Stephan is the chairman of a consortium that provides microarray services to about 3,000 researchers funded by two NIH institutes--the National Institute of Neurological Disorders & Stroke (NINDS) and the National Institute of Mental Health (NIMH). The NINDS/NIMH Microarray Consortium is made up of a genome center at TGen; one at Duke University; and one at the University of California, Los Angeles (http://arrayconsortium.tgen.org).

Working with the consortium, the Phoenix-based software company 5AM Solutions has created a Web-based solution to help researchers get their data into a format that "can be disseminated throughout the community," Stephan says.

"Our company was contracted to build a solution for this consortium," says Brent Gendleman, chief executive officer at 5AM. That solution needed to be able to handle a variety of tasks, such as managing workflow, collaborations, data publication, and online analysis, but two aspects in particular drove them into the world of microarray standards.

"There was a requirement that they be able to publicly exchange the data in a meaningful way," Gendleman says. "It's more than saying, 'Here on my FTP site is a bunch of array data with a project name.' That's not enough.

"The other requirement was they wanted the project data to be MIAME compliant," he says.
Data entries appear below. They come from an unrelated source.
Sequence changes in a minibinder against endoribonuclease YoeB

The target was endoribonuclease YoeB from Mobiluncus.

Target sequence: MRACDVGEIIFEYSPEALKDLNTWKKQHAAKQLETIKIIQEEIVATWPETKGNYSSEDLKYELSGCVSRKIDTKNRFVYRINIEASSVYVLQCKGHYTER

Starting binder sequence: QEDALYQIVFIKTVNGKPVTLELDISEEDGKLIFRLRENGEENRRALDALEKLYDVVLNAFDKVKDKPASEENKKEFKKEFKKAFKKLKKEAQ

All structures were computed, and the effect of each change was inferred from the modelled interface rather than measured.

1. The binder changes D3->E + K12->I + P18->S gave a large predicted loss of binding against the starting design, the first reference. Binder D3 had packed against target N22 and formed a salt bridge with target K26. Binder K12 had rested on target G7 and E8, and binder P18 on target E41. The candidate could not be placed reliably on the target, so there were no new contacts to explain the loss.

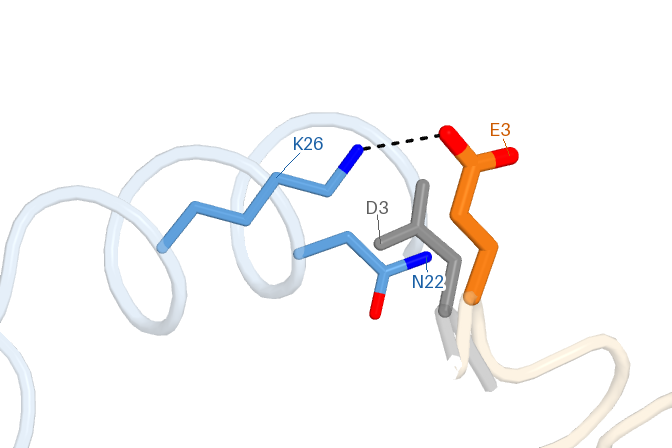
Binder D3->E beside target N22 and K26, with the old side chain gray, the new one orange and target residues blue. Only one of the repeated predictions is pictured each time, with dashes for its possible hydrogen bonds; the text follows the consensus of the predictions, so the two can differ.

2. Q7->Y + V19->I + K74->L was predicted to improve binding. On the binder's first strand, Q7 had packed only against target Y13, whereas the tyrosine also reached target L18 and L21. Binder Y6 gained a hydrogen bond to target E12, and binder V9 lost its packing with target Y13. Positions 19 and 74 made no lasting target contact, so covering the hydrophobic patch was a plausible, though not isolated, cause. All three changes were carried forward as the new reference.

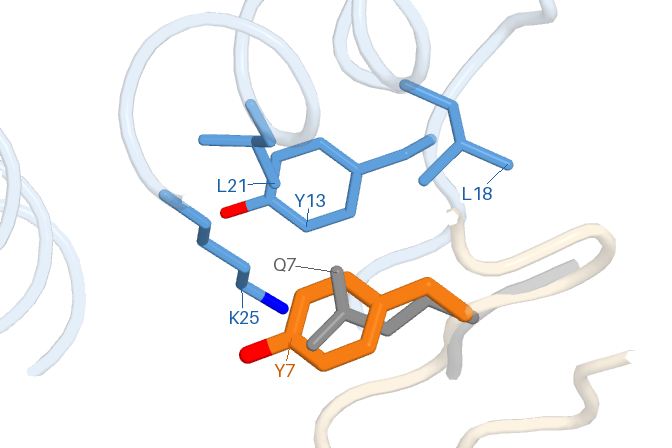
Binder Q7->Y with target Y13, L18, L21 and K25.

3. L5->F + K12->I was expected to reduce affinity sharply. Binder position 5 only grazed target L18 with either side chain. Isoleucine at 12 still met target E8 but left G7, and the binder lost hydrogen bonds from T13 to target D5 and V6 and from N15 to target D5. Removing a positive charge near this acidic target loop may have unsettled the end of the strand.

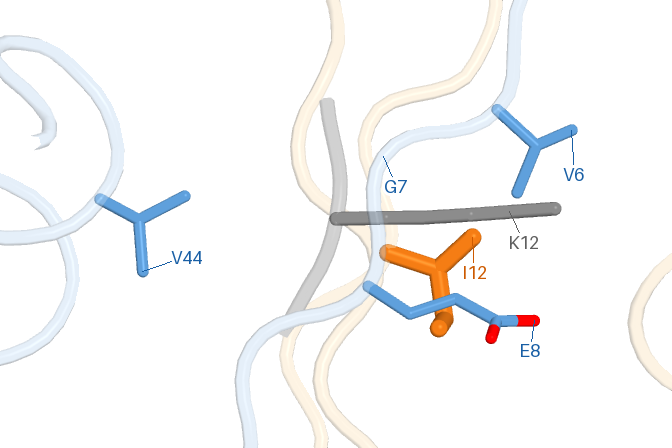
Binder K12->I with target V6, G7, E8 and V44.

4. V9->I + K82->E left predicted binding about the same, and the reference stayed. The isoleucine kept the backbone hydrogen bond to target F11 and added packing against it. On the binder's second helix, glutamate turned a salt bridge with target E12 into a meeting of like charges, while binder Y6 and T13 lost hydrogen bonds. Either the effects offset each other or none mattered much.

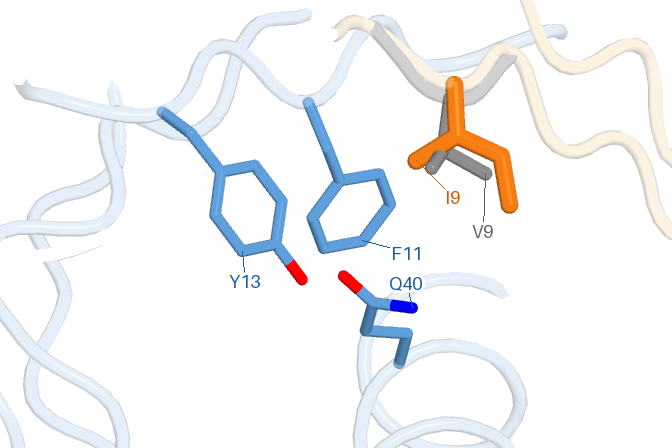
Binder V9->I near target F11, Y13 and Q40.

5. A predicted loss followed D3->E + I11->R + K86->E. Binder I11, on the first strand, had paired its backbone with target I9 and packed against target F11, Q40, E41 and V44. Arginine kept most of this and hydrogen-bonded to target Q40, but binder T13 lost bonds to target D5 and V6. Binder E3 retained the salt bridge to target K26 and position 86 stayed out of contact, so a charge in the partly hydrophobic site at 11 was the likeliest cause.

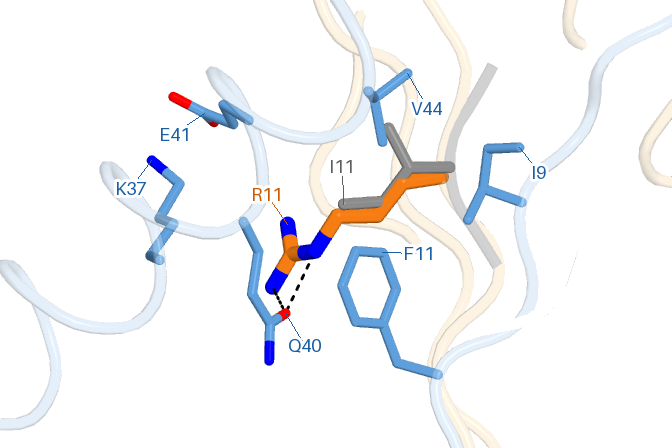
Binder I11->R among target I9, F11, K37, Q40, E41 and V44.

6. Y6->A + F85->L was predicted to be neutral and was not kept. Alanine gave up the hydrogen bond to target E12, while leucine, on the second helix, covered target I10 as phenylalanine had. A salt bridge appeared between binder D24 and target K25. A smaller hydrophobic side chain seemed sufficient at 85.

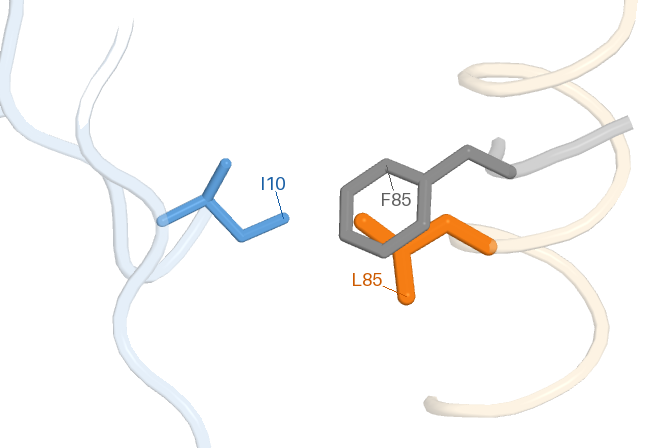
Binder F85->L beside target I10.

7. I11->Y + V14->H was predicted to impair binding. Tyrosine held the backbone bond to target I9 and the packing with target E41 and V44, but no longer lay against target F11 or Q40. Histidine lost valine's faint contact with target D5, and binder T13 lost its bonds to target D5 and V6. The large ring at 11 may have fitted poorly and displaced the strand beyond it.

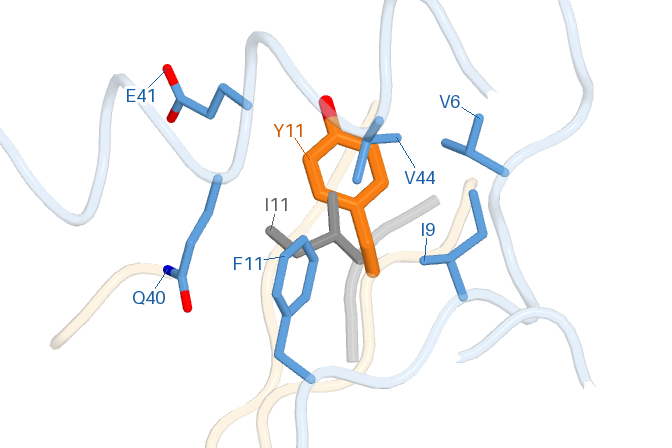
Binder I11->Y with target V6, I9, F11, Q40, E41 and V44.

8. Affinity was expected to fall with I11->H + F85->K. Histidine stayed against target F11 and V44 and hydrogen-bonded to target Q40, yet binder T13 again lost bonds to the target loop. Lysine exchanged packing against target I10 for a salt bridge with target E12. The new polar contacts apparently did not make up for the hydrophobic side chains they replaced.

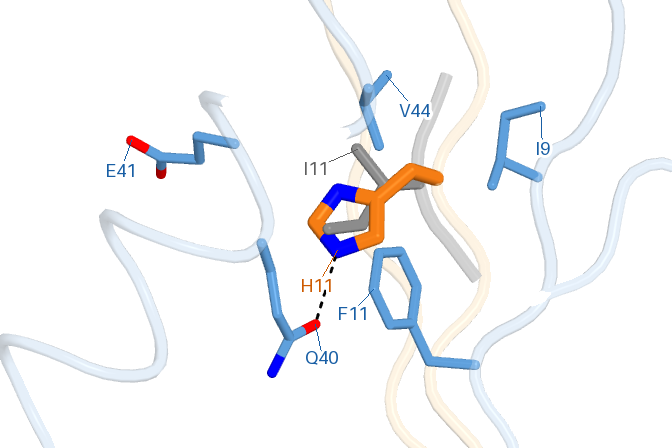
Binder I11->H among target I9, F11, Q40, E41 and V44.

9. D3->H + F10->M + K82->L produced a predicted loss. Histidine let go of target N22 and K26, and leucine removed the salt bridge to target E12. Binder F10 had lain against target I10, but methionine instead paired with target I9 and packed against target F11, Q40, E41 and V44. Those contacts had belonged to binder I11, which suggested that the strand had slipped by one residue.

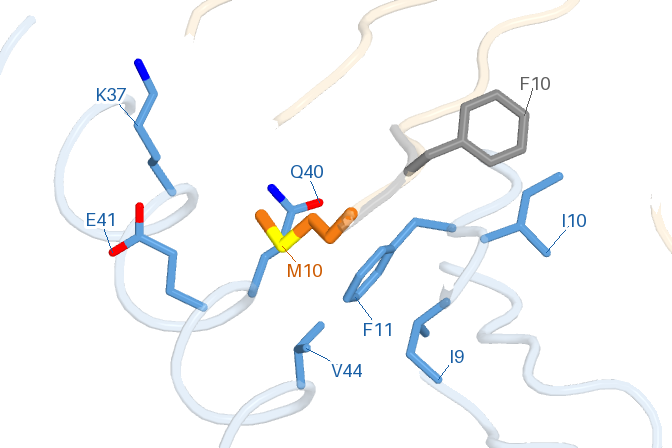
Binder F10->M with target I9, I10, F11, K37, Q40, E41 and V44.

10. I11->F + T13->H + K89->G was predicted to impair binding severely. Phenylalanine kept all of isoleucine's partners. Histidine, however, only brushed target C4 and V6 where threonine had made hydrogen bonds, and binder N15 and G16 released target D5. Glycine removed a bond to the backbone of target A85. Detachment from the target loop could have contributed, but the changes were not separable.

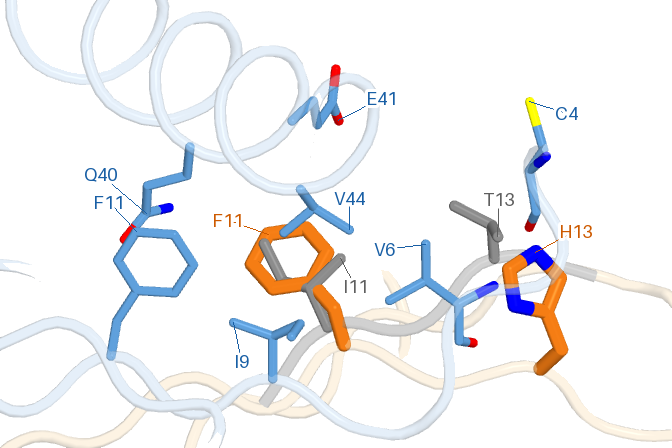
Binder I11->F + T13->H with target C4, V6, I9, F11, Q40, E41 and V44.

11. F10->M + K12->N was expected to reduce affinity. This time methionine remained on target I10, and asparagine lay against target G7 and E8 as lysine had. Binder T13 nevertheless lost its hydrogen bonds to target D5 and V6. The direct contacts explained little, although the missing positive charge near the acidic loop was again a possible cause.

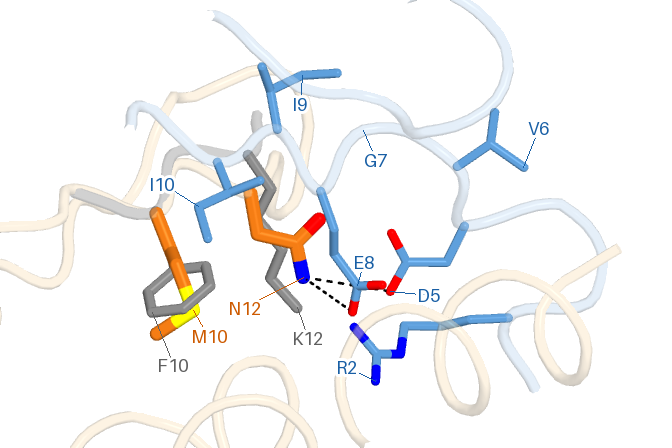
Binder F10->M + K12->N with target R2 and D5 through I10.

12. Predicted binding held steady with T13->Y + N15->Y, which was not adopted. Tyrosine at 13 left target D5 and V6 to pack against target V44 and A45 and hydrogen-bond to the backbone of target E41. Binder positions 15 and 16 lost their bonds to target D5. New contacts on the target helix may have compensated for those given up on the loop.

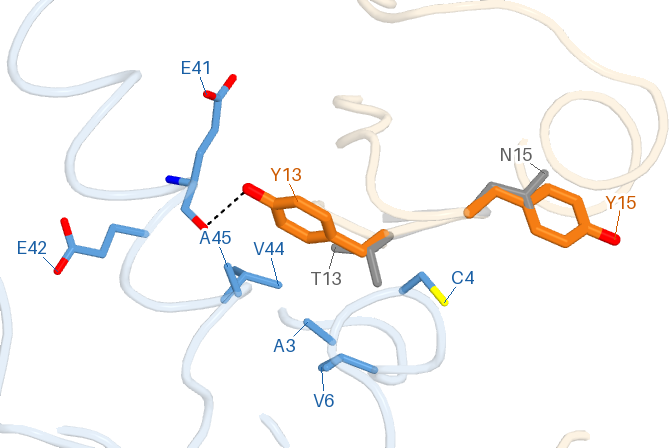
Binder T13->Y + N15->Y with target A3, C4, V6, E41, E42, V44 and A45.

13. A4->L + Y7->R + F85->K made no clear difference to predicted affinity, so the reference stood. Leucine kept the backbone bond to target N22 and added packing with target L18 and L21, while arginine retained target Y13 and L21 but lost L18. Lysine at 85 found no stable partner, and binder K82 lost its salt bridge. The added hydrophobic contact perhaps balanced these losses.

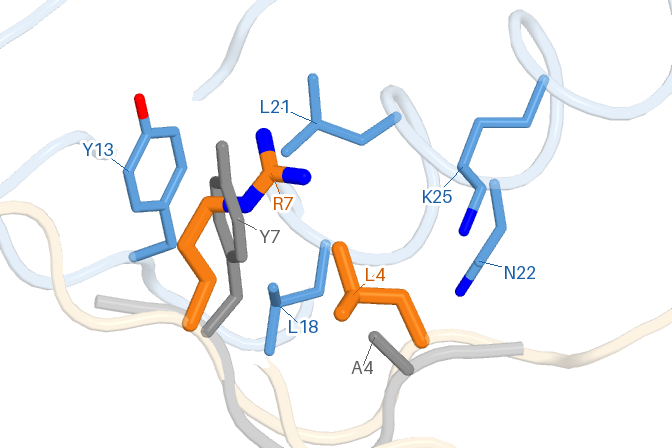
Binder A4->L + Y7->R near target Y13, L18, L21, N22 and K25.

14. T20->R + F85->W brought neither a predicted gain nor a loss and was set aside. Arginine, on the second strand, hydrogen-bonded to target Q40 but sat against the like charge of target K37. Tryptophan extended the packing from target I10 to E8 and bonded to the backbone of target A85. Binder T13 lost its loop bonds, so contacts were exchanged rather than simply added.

They created a custom mechanism for indicating MIAME compliance using the MAGE object model and MGED guidelines and significantly improved the performance of the system. Gendleman described the current state of the software project at an American Chemical Society ProSpectives-sponsored meeting on microarrays held in Boston this past June.

Stephan says that the software makes annotation painless. "If it's going to take you five hours to sit and try to figure out how to put something in MAGE-ML format, or if it's going to take you an hour to annotate each array, you're not going to do it," he notes. In contrast, "the website asks you a plain-English question, and you type in [the answer]. You basically push a button, and it will parse it all into the standard format. Then we can dump it out into all of the public databases."

The software is available to scientists within the NINDS/NIMH consortium. It is also available to others by contacting 5AM. The source code itself is in the public domain, but the company charges for its time and maintenance if other institutions wish to install it at their own sites.

JOURNALS WILL play a role in making the standards, which are otherwise strictly voluntary, more mainstream. "Just like in the olden days when we were sequencing genes [and] would have to have a GenBank accession number before we could publish our papers, there are some journals that are requesting GEO or ArrayExpress accession numbers before they publish," Ball says. In her role at MGED, Ball sometimes worries about individual bench scientists who may not have access to resources as extensive as those at Stanford. "The users I interact with most are obviously the users here at Stanford, who, I have to say, have it pretty easy. We handle most of the things for them behind the scenes with software," she says. "There are a lot of people who don't really have the same access. Those are the people who are going to be faced with a lot more work putting their data in the right format and annotating them to the right level of accuracy."

Ball initially got involved with MGED to keep it from "evolving into something that was overly stringent and overly rigid," she says. "I wanted to make sure that somebody who was being pragmatic and who could represent a real bench biologist was involved. When you start talking about standards, it's very easy to start thinking about how things should be and how they could be if everything were perfect. There needs to be room for people who are doing something unexpected and creative. You don't want to prevent those people from being able to publish their data because the object model doesn't have room for that."

The current standards help ensure that there's enough background information about the microarrays. In the future, MGED would like to standardize the way people manipulate the data as well. "We need to work pretty hard on coming up with ways to record and understand data transformations, analysis, normalization--all those things we do to the data so people can get the results out," Ball says.